2. Verifiable Rights Confirmation for C-end Data: Launching the 'Personal Data Verifiable DApp', allowing users to generate a 'chain fingerprint' of personal data. When authorizing third parties (such as AI financial platforms or personalized recommendation tools) to use this data, users can view the usage records and verification results through the DApp to ensure the data is not misused. Additionally, users' 'Data Contribution Certificates' can circulate across platforms, achieving 'one contribution, multiple scenario rights confirmation', with a target of reaching 10 million C-end users by 2026, forming a closed loop of 'personal data - verifiable collaboration - value confirmation';

3. Industry Verifiable Standard Output: In collaboration with the Ethereum Foundation, Base team, Chainlink, and leading AI companies (such as Anthropic), publishing (Web3 + AI Data Verifiable Collaboration Industry Standards), defining standards for data fingerprint generation, AI feature verification processes, and contribution confirmation technical requirements, driving the DataFi track from 'functional competition' to 'trust competition'; the goal for 2027 is to complete 20 trillion verifiable collaboration calls, becoming the world's largest decentralized verifiable data collaboration platform.

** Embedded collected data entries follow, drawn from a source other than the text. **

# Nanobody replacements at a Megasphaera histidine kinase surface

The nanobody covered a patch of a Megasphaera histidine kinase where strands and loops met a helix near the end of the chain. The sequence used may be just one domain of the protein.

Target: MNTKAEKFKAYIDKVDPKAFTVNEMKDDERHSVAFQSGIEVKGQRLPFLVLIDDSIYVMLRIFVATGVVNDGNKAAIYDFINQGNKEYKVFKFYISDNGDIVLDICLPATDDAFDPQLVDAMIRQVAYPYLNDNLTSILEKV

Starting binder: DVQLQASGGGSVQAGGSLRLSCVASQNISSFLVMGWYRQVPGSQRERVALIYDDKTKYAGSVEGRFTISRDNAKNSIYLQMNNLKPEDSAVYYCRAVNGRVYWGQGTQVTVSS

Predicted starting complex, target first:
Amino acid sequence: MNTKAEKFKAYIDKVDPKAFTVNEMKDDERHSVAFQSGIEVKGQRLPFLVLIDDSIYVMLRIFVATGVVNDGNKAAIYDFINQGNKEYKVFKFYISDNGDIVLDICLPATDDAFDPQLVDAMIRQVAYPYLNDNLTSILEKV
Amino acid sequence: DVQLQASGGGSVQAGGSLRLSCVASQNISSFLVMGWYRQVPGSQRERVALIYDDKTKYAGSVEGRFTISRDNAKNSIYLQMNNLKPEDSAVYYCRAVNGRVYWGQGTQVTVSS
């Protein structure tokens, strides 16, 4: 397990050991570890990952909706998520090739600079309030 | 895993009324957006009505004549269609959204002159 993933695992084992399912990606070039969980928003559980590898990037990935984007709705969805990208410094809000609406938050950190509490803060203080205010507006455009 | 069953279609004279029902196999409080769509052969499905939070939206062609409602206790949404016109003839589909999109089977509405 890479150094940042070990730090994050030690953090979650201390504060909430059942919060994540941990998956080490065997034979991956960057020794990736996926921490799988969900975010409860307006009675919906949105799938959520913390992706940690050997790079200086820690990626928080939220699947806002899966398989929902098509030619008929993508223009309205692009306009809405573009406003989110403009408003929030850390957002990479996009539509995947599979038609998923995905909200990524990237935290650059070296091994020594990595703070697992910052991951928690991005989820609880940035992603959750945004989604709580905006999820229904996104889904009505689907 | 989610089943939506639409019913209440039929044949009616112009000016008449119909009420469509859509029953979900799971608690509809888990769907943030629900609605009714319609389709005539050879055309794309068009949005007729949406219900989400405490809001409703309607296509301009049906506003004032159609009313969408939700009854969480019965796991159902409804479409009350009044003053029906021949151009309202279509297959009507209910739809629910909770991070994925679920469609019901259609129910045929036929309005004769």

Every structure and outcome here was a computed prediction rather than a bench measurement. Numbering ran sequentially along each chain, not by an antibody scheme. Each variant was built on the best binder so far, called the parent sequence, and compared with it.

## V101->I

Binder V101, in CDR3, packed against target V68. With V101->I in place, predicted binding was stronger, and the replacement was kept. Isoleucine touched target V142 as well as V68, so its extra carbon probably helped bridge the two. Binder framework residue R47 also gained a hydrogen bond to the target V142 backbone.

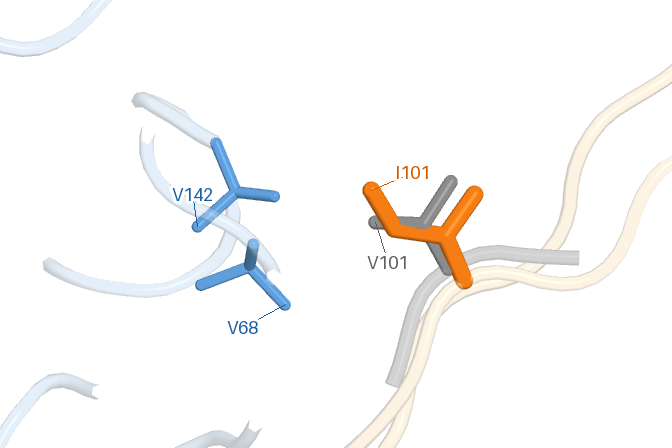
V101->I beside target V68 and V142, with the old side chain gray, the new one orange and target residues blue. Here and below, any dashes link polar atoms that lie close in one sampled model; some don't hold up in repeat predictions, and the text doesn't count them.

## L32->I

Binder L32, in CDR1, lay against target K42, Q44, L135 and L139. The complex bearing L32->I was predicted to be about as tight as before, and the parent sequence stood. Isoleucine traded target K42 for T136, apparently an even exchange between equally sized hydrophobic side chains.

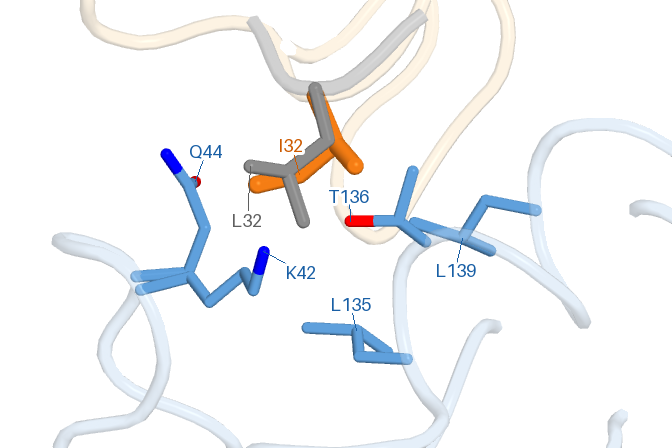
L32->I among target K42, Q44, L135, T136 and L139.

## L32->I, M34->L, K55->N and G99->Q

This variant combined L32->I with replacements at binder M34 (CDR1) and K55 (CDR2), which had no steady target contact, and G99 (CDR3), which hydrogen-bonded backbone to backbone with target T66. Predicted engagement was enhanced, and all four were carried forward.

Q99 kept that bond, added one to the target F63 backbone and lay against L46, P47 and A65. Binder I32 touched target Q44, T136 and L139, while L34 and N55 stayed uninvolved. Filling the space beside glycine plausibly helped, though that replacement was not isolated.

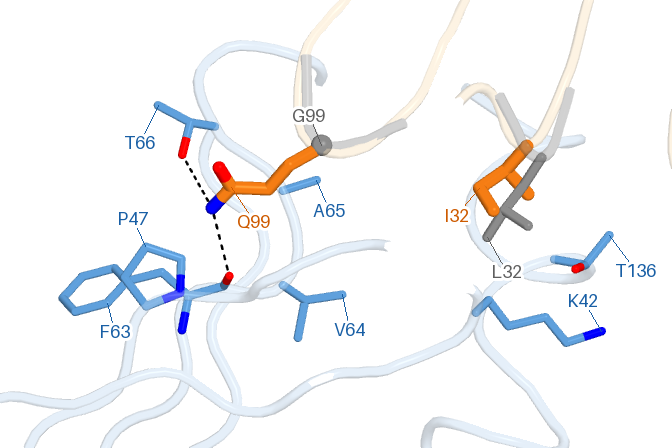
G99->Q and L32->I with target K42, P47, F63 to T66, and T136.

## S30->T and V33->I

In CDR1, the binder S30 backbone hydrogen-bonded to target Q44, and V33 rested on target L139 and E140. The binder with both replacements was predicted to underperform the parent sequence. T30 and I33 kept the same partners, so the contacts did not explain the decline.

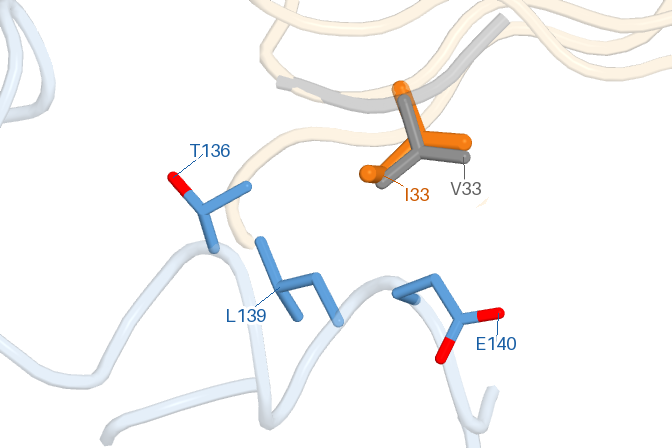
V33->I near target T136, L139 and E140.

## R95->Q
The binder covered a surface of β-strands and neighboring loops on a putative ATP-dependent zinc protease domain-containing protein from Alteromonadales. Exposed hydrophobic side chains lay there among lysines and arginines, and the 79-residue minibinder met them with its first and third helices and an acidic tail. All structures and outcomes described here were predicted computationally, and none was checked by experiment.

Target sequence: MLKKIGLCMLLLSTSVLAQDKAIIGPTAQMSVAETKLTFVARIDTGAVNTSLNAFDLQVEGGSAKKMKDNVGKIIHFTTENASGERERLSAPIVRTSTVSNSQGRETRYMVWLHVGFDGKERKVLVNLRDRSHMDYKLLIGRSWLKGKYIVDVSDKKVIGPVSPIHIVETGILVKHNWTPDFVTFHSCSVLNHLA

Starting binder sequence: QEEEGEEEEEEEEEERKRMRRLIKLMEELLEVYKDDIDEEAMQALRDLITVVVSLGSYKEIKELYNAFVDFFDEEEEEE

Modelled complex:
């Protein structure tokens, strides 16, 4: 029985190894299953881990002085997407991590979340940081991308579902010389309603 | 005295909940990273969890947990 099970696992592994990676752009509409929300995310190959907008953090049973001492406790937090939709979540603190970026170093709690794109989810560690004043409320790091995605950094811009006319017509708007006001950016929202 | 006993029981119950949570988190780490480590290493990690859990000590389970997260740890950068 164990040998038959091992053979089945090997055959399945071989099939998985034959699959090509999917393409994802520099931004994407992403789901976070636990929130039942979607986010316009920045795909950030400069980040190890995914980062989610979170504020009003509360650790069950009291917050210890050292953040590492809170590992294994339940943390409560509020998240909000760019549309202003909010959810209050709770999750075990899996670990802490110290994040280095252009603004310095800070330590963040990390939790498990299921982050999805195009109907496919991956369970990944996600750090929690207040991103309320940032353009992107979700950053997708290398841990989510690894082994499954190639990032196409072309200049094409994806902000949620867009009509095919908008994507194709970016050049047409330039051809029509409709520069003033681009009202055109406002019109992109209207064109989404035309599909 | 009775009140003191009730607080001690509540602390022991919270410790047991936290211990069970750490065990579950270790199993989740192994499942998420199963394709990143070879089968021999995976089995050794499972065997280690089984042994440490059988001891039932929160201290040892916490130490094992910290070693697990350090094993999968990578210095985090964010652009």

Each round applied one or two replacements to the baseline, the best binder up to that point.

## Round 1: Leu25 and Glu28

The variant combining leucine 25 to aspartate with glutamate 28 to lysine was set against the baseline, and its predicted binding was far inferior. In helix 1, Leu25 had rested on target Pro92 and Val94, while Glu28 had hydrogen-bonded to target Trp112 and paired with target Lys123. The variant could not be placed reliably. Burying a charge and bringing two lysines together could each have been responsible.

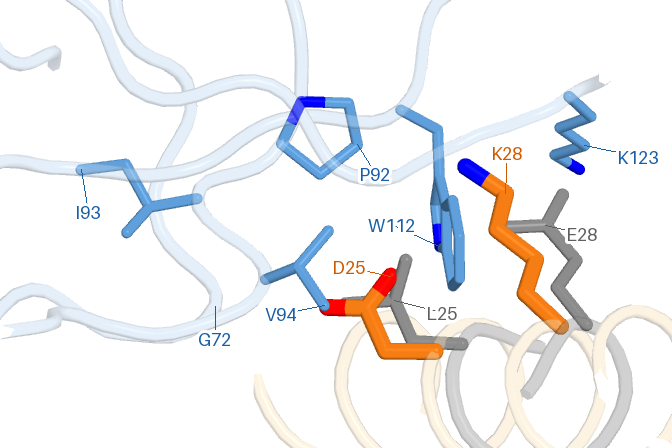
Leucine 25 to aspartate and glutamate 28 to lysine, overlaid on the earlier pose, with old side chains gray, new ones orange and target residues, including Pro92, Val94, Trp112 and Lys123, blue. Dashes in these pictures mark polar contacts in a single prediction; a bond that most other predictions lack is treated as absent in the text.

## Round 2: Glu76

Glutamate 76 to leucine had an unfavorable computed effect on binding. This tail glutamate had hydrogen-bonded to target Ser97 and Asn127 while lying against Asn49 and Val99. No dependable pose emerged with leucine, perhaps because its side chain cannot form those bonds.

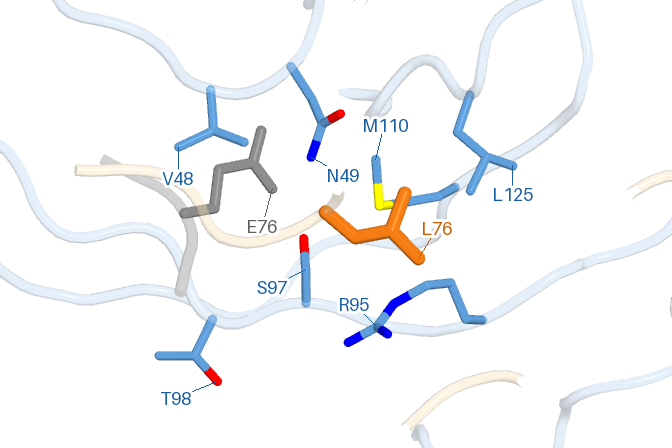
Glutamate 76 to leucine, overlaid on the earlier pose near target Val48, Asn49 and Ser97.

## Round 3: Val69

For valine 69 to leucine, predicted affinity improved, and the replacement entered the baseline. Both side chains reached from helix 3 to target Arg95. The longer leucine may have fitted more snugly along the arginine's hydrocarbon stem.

Summary: Verifiable collaboration is the core trust barrier of Chainbase

Chainbase's competitiveness does not come from 'data aggregation' or 'AI tools', but from deeply embedding 'verifiability' into the entire link of data collaboration through Hyperdata—solving industry pain points of difficult rights confirmation for data authenticity, non-transparent AI adaptation logic, and difficult verification of value distribution, transforming 'trust costs' into 'trust assets'. Its core barriers are reflected in three aspects:

1. Technical Barriers: Hyperdata's verifiable architecture is based on cryptography and on-chain evidence. Subsequent projects must be compatible with this architecture to achieve cross-ecological verifiable collaboration, forming 'trust path dependency';

2. Ecological Barriers: Over 20,000 developers and over 8,000 integrated projects have been built on the verifiable toolchain. Integration with top ecosystems such as Base and Coinbase has verified its trust value, and the reduction in user trust costs promotes positive ecological cycles;

3. Economic Barriers: The verifiable economic design of $C strongly binds 'verification behavior' with 'value returns', with the long-term returns of nodes and developers dependent on verification credibility, ensuring the trust foundation of the ecosystem.

It should be noted that this analysis is based solely on publicly available project information for objective technical and ecological interpretation and does not constitute any investment advice. Although $C is currently in a price correction cycle, combined with the strong demand for 'trust collaboration' in the Web3+AI industry (the Web3 trusted data market is expected to exceed $5 billion by 2025), and Chainbase's first-mover advantage in the verifiable collaboration field, its long-term value lies in providing a 'trust standard' for the Web3+AI data ecosystem rather than being merely a commercial tool. This is also its core industrial positioning that distinguishes it from similar projects.